There is so much more to learn.

Most definitely. But even in our own field here, I have seen so much progress and new groups popping up since I entered that it is heartening.

 

[alex3619]

Fatty acid metabolism is something that's becoming more discussed in the ME/CFS field lately.

This was where I started into it all. FA metabolism was my special topic back in the 90s through 2000s. Sadly my cognitive decline has left me more and more out of date, and I have forgotten most of it, but even back then I thought it likely to be important. I was also into glutathione theory and hypoxia theory. Now we are seeing a merging of different research lines, and multiple lines of research, from different directions, reaching the same conclusions. I take that as a promising sign.

Let me briefly discuss one issue I have harped on over the years. The presence of a chemical does not mean its functioning. Glutathione is needed for proper protein folding, and I pointed out that the presence of sufficient aconitase (for example) does not mean its working. Now we suspect that complexes are not forming right. So they might be present, but if they are not structurally assembled the right way the presence of the mere chemicals may not be enough.

 

[anciendaze]

I'm still not able to keep up with all this, because I can only sit and type for limited time before my back complains.

What I realized at the outset is that this could explain why various tests of mitochondrial function could fail to find abnormalities in ME/CFS.

Here's an overview of the role of mitochondrial genetics. What many people have long known is that quite a number of mitochondrial genes have migrated to the cell nucleus where they are better protected from transcription errors. This means mitochondria can no longer live as independent organisms. Moreover, the division of genes between mitochondria and nucleus is different in different species. You can't even expect to move mitochondria to other species. This contributes to the reproductive isolation that defines true species.

What had escaped me was that mitochondria have retained a complete system of fatty acid synthesis for their own purposes, not simply a grab bag of relevant genes, even though cells have a robust system of their own. This means you can't simply test for various molecules in these cycles, unless you can distinguish those in the mitochondrial FAS cycle from those in the cell's FAS cycle. The cell may have an undamaged cycle, but still have problems with mitochondria.

I've also noted that mtDNA is more vulnerable to viral infection than nuclear DNA. This fits in with an old observation that prolonged unexplained fatigue is more likely to follow viral infections.

Added Afterthought: possible complications.
Viral infections tend to target particular cell types. Most cells could be unaffected, but some, like nerve cells, could function way below par. Worse, the problem might not be a simple as reduced numbers of mitochondria. It could be a shift in populations to less effective mitochondria. Do we have to consider a change in mitochondrial heteroplasmy which only applies to specific cell types?

Can someone come up with a way around these problems?

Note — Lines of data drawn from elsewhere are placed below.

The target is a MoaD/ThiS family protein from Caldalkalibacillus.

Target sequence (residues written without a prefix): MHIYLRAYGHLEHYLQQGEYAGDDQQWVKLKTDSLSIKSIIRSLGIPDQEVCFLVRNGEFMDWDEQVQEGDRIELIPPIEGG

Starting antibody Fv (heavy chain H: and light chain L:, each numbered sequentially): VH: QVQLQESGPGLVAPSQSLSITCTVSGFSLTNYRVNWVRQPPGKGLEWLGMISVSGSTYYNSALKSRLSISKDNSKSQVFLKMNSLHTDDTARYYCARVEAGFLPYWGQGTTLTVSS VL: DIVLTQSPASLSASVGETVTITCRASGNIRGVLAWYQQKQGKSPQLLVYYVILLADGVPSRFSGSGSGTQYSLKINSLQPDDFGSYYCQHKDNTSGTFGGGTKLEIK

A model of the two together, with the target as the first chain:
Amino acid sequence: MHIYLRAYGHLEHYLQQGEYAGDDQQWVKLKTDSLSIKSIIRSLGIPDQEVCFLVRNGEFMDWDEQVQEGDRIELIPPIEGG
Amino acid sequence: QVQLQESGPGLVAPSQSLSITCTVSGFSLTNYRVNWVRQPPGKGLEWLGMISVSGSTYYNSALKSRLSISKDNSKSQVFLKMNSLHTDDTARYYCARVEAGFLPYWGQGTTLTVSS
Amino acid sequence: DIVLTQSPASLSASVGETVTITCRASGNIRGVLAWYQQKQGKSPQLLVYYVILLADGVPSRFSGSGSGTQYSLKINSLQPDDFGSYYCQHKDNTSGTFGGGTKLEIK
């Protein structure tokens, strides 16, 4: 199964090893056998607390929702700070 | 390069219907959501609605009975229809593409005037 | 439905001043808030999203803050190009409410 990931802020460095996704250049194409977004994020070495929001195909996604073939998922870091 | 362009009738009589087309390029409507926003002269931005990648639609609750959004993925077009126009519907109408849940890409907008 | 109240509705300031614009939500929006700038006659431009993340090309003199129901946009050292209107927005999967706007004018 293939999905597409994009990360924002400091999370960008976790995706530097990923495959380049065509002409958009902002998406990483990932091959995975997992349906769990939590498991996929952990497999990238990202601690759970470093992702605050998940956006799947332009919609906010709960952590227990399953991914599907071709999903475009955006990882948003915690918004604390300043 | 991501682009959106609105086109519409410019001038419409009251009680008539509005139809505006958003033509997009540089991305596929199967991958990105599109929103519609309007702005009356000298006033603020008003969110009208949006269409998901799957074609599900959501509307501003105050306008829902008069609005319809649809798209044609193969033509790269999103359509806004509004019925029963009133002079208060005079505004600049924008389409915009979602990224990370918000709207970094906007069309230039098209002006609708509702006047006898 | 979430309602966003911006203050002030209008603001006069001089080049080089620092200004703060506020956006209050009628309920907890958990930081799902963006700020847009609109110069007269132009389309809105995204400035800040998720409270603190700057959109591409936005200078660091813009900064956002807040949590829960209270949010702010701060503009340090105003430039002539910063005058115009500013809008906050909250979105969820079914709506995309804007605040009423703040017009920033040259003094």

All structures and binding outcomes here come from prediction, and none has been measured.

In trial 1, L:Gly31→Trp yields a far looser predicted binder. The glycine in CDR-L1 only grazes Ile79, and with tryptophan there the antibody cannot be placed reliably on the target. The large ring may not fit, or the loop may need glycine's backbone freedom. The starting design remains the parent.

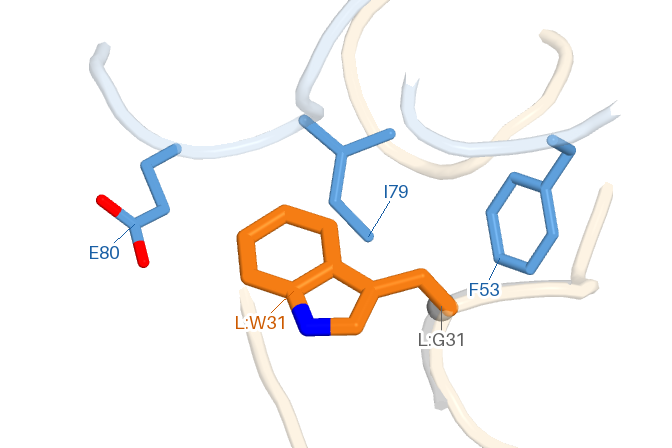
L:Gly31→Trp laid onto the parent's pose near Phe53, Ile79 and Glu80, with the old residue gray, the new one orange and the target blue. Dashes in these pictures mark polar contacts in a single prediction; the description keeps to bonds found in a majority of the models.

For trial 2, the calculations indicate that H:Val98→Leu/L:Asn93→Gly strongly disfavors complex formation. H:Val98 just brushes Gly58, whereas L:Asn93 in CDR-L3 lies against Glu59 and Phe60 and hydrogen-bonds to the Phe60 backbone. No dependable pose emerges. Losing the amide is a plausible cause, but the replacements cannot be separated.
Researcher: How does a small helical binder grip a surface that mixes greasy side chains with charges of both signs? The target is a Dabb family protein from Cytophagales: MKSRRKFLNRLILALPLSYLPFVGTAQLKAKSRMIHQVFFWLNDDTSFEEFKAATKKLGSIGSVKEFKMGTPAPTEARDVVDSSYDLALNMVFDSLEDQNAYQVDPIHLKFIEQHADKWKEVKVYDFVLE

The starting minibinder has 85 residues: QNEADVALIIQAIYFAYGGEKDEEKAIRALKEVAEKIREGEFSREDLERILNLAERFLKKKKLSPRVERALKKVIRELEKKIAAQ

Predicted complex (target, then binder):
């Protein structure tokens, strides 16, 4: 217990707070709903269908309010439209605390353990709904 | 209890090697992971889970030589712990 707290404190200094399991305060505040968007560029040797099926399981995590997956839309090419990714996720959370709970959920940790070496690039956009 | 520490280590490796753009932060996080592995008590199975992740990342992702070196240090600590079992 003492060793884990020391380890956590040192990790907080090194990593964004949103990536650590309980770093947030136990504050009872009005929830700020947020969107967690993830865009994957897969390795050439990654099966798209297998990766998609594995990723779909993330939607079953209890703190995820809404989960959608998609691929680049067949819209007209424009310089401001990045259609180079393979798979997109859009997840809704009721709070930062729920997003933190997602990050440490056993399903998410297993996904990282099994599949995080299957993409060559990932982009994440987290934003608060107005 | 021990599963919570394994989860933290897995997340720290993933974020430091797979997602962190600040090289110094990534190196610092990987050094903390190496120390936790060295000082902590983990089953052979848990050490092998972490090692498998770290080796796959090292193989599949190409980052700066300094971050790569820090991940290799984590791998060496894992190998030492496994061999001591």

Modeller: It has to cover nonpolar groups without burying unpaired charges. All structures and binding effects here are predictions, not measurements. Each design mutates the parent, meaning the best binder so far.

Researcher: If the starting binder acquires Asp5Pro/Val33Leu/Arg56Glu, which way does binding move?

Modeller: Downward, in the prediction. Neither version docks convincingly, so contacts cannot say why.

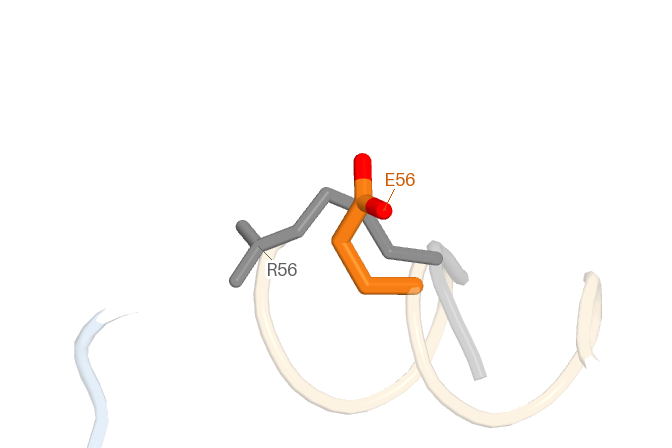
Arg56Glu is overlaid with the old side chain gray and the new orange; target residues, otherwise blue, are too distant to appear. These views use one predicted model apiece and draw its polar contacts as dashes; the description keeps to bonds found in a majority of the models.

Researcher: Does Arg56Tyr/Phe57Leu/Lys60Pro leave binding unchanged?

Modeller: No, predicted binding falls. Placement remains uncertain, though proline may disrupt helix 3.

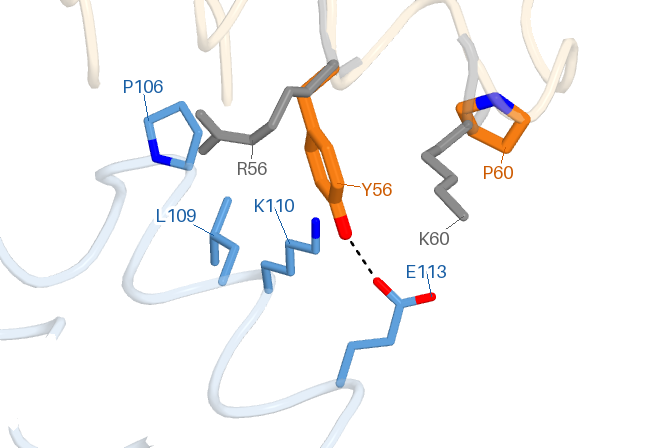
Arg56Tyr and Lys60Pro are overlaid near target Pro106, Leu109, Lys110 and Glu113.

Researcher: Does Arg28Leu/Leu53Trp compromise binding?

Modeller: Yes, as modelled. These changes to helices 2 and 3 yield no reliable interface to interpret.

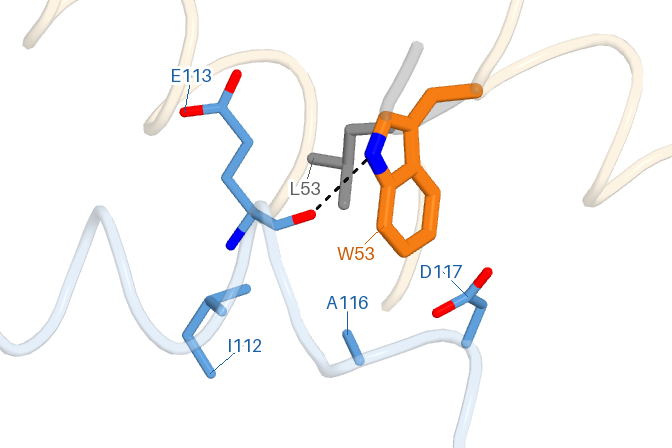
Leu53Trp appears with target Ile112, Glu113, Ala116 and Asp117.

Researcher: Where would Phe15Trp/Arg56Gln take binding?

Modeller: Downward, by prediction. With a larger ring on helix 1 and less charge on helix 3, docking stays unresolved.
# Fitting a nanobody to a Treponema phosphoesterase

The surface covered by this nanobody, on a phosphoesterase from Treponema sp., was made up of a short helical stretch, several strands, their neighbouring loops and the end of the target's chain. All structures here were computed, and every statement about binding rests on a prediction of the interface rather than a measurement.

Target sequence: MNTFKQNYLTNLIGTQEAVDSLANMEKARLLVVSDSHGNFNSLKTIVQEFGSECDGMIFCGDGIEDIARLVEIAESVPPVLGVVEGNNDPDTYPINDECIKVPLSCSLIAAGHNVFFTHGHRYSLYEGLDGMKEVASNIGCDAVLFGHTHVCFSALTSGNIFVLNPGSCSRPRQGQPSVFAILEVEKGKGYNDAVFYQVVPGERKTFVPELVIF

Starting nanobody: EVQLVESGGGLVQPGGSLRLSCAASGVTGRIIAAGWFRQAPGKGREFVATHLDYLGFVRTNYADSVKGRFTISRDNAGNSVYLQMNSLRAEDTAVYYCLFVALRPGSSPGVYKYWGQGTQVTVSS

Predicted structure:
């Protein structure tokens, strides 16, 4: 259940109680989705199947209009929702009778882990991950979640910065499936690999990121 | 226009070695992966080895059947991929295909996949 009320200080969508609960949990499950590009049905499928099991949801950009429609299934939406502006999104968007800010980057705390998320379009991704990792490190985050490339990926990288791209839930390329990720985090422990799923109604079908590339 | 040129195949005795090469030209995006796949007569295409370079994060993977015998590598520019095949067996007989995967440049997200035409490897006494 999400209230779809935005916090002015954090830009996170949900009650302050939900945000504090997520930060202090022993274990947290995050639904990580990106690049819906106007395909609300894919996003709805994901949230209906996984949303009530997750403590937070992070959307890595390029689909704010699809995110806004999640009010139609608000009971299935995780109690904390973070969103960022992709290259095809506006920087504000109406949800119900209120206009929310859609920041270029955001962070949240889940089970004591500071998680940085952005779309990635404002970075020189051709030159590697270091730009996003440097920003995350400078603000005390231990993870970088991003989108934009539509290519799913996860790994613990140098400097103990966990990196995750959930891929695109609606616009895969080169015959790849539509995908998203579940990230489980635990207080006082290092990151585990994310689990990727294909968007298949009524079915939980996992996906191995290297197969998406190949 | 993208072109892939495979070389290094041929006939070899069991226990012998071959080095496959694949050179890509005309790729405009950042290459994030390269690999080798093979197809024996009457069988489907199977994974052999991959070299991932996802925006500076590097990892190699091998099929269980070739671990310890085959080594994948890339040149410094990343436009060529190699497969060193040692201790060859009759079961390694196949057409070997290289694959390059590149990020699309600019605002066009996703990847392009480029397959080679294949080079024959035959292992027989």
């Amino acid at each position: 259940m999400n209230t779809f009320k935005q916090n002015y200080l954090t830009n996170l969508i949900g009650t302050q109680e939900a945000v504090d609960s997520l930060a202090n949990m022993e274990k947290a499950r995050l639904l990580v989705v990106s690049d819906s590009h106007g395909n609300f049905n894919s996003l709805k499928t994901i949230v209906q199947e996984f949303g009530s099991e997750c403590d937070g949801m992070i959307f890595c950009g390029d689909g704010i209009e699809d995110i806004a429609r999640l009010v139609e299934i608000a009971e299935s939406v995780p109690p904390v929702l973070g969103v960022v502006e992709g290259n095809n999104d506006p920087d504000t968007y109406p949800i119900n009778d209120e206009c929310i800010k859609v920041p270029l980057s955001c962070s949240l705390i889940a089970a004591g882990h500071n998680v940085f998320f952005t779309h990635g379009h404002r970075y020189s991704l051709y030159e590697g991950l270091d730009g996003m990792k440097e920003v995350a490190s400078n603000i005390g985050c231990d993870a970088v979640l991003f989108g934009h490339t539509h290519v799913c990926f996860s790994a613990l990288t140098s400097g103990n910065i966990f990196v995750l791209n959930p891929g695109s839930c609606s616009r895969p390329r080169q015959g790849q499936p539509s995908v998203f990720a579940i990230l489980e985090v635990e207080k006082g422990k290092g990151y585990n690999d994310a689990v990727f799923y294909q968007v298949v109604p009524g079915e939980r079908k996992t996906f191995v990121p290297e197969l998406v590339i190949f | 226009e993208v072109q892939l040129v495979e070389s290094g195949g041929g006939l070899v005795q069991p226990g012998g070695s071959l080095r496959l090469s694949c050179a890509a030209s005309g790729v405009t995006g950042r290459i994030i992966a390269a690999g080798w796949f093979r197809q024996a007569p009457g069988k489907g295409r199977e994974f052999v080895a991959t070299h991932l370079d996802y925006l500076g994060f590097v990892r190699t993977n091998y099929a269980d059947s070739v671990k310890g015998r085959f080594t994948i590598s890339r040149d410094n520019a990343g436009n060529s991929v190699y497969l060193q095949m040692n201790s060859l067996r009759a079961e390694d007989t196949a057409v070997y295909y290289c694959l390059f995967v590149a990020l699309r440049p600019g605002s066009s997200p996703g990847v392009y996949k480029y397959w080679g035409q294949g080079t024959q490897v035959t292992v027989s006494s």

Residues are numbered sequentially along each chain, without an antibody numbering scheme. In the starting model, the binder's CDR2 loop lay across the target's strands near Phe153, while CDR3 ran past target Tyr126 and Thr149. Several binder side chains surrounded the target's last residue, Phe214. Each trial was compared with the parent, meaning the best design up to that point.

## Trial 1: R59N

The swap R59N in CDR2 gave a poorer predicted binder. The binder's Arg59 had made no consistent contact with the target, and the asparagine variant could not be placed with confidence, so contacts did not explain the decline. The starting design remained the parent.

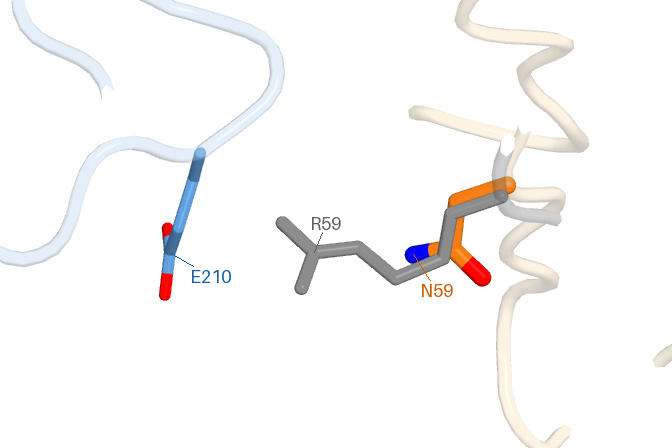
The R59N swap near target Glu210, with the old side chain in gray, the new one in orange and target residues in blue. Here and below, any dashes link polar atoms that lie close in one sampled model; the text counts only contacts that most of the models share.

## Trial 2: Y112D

Convincing doctors of such things could be really difficult.

 

[anciendaze]

I'm not committed to the hypothesis that direct viral infection causes our troubles. The variety of possible triggers points to some kind of misdirected immune response, though viruses, and RNA viruses in particular are high on the list of suspects. Humans are just now developing RNA vaccines. As always we think we are pretty clever. I'm wondering if nature got there ahead of us. Viral infections do dump a good bit of mRNA into the bloodstream, and this could trigger immune responses separate from those depending on traditional pathways.